辽国被北边的金军打得,被南边的宋军隐隐约约逼压的,幽州辽军虽然还没象北前线面对魔鬼金军的兵那样风声鹤唳、草木皆兵的程度,还不是惊弓之鸟,但也绝不敢收用数万这么大规模的宋降军,以防隐患内变,
抓了来投的河间府军只会解除武装打成奴隶迅速分散各地,让这些宋兵再无半点自由和尊严,只会象骡马猪狗一样耕田放牧修城筑寨累死累活劳作到死算完,或者是在需要时,押到北方前线临时武装起来当顶住金军攻势的炮灰用,死光了算完,连叹惜一声都不会有。

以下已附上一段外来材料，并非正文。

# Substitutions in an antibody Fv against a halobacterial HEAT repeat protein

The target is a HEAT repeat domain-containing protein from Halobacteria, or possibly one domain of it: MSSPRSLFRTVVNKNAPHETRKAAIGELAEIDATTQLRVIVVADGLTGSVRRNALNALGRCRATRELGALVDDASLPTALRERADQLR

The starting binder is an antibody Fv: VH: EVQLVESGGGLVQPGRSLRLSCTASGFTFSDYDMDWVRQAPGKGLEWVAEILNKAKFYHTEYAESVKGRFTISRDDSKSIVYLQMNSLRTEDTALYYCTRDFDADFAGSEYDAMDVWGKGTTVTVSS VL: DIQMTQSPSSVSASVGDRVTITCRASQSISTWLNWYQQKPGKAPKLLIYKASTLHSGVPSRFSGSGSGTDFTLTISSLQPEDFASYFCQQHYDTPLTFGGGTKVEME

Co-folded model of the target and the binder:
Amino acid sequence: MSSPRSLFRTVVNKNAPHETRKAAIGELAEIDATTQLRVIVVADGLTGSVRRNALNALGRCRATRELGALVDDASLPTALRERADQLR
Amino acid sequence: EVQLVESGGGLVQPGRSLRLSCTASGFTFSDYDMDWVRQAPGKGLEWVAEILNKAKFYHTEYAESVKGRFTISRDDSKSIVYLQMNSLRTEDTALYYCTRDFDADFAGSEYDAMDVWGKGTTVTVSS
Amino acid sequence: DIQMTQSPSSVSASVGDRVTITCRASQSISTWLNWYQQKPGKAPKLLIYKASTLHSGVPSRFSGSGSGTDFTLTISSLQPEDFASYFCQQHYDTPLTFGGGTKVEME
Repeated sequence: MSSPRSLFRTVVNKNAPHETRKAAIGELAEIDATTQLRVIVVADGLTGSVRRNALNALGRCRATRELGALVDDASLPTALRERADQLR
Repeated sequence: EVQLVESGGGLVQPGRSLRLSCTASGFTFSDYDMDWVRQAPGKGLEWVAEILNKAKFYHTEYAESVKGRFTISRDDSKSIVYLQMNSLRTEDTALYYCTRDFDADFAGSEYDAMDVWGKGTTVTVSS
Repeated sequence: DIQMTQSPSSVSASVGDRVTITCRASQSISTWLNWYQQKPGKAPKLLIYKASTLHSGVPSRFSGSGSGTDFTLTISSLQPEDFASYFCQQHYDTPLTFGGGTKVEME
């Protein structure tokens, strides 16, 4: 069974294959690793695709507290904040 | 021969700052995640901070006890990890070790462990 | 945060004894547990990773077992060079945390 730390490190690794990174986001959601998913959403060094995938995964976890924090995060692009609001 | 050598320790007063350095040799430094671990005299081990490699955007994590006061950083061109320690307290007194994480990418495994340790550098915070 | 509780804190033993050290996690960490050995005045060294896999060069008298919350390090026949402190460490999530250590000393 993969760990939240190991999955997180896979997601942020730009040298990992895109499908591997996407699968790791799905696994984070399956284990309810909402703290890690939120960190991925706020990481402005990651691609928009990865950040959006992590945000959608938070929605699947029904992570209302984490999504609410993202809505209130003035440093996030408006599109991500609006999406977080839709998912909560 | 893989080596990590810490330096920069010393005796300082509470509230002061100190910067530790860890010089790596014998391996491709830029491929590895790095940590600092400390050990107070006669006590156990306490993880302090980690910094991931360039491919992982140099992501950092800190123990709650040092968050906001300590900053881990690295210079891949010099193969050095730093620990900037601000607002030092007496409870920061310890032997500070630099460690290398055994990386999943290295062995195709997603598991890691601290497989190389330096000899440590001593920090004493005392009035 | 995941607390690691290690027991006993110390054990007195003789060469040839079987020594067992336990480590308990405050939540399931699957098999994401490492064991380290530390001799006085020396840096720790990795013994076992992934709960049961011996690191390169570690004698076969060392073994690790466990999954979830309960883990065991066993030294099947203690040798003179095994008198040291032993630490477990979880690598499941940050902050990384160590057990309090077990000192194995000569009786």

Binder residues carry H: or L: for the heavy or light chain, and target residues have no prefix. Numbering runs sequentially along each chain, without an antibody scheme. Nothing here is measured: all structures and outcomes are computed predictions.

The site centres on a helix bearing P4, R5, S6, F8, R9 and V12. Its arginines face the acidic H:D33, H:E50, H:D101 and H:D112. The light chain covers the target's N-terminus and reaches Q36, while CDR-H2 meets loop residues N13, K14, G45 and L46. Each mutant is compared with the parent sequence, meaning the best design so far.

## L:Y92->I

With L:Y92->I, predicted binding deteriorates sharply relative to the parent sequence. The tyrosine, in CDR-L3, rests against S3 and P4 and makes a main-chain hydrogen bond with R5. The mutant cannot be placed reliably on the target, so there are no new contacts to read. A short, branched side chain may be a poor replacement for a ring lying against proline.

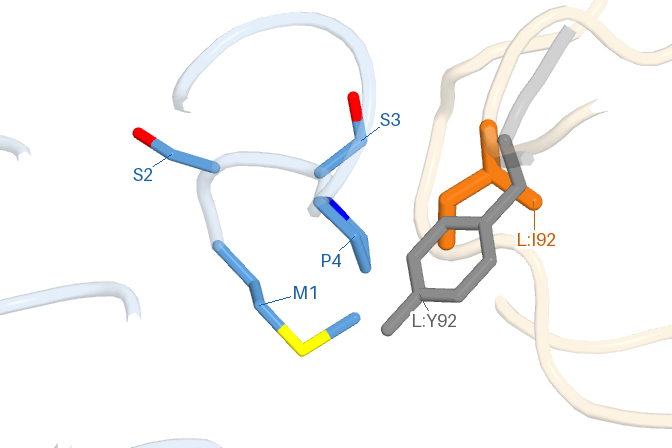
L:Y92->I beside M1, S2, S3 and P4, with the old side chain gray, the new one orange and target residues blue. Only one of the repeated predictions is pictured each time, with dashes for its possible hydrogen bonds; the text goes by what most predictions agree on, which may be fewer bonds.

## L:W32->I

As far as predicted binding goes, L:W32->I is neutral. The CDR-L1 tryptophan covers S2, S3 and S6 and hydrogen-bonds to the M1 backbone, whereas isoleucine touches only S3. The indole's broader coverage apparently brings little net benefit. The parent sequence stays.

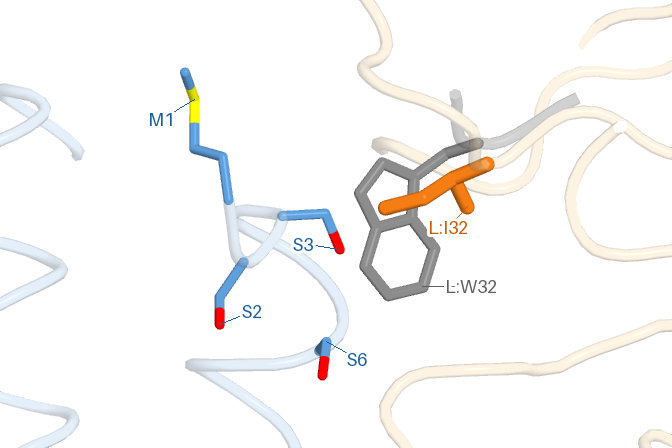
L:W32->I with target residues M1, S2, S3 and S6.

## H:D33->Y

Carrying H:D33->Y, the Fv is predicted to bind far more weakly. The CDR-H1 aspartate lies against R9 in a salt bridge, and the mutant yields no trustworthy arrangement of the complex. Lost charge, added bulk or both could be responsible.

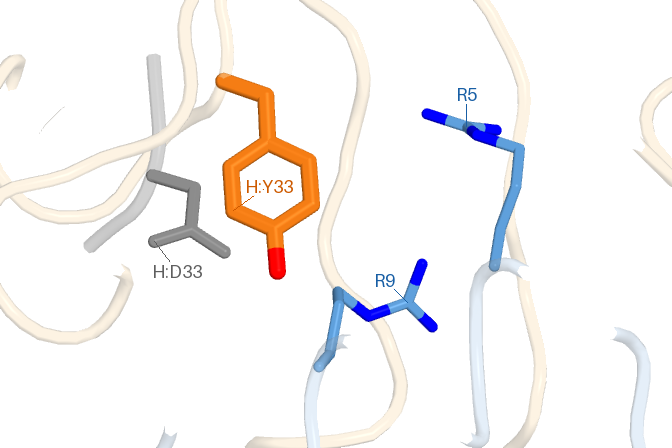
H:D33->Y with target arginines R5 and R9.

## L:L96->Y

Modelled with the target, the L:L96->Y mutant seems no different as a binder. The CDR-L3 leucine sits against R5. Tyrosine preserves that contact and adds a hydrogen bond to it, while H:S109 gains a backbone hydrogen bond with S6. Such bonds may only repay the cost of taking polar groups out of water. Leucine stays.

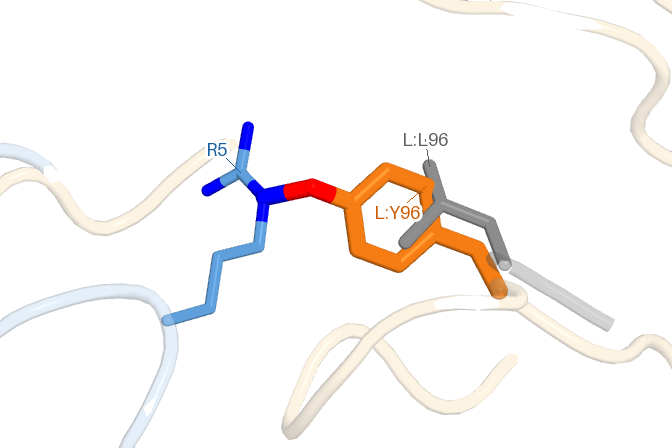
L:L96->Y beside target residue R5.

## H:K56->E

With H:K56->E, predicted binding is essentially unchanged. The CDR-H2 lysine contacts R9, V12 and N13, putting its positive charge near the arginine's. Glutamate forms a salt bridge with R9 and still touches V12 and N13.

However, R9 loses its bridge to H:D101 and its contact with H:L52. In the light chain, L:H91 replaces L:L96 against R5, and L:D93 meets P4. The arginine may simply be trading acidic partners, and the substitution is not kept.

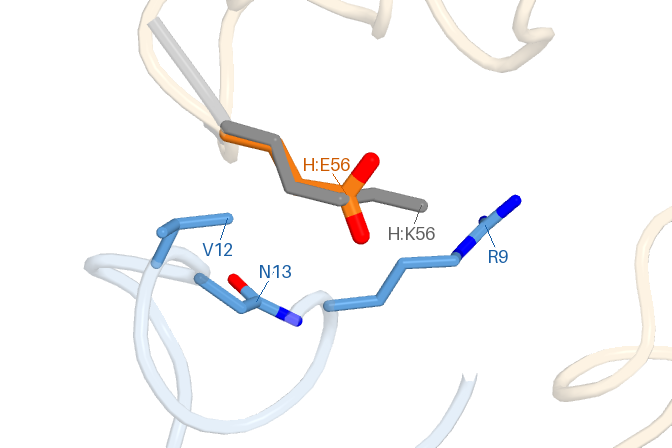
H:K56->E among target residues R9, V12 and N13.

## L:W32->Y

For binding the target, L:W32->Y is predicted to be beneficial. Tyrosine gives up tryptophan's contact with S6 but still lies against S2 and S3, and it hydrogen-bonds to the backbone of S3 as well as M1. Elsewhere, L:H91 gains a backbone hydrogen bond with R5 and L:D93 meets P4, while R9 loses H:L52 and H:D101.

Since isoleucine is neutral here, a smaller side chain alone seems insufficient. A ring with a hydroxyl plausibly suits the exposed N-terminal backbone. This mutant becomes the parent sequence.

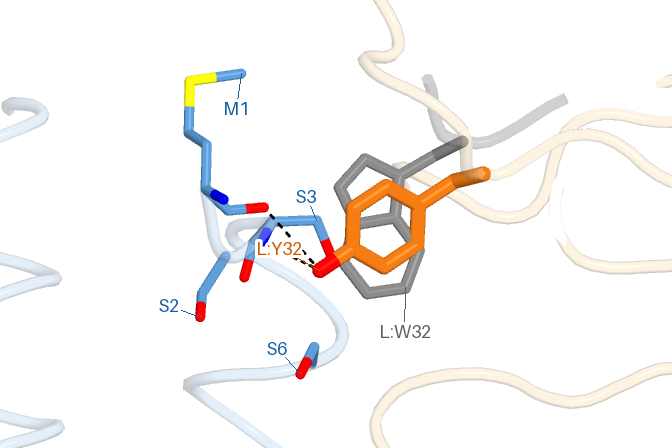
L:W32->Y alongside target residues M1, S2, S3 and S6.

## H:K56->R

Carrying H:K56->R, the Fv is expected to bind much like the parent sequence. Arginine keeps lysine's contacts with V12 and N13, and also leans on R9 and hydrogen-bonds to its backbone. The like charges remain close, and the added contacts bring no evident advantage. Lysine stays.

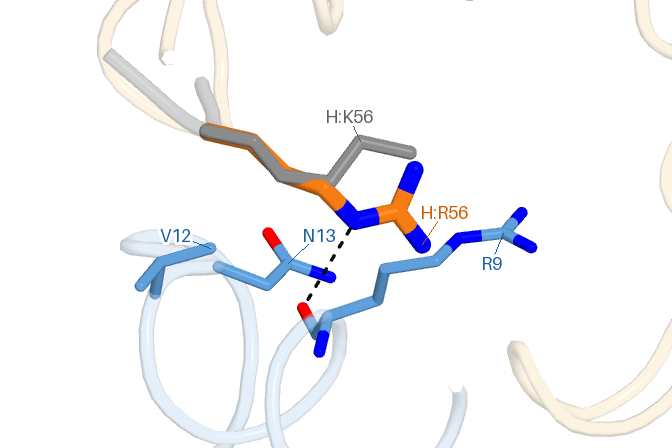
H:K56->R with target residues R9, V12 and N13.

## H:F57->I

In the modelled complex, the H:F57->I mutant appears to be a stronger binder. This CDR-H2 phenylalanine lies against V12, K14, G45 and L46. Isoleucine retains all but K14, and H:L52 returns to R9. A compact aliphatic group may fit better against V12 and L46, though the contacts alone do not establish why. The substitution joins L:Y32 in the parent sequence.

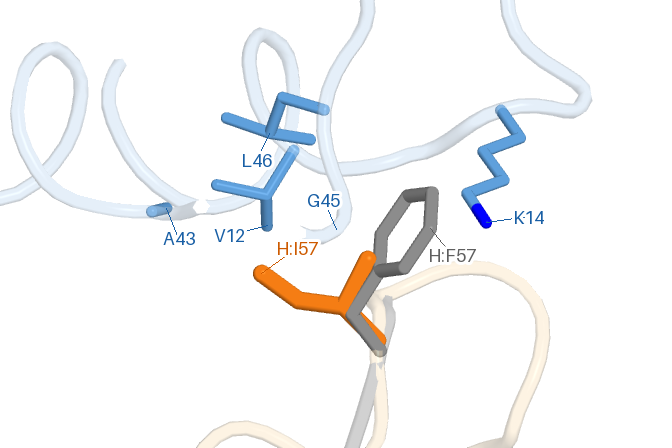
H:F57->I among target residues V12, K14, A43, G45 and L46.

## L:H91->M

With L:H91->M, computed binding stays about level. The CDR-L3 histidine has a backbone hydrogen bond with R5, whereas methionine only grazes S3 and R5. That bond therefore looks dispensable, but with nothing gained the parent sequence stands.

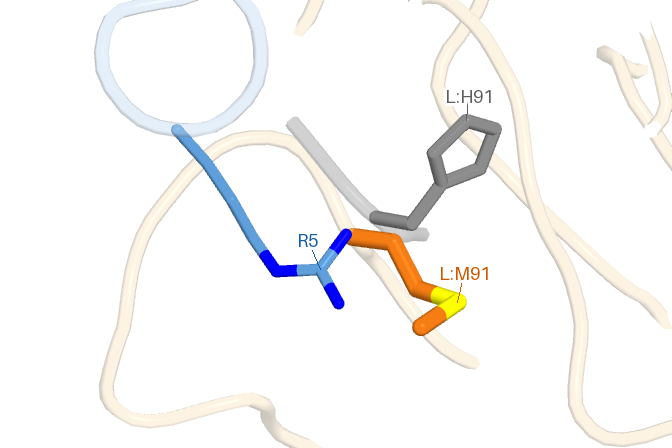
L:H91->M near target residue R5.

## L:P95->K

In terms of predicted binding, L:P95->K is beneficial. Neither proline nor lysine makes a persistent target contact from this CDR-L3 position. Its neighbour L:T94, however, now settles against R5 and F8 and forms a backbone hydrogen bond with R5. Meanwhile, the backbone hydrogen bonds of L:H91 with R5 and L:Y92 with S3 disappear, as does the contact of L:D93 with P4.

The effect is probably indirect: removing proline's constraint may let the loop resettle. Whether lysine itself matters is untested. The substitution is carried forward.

在客观上,幽州涌入大量辽东难民,造成生活物资严重短缺,夏季抢掠宋国想搞到补充也没达到预期的收获,反而损兵折将死伤惨重,战马武器损失巨大,而且莫州、霸州以及和沧北相邻的地区反被海盗和沧北军反哄抢得损失惨重,堪称雪上加霜,此时食物正紧缺得要命,就算想收用和善待来降宋军也没那个能力,根本就供应不起猛增兵力的数万张嘴。
河间府边军即使不懂什么大道理,可了解幽州窘境,也知道若是投靠了去,不被防贼一样杀死也会被饿死折磨光,哪还敢起了心思叛投辽国。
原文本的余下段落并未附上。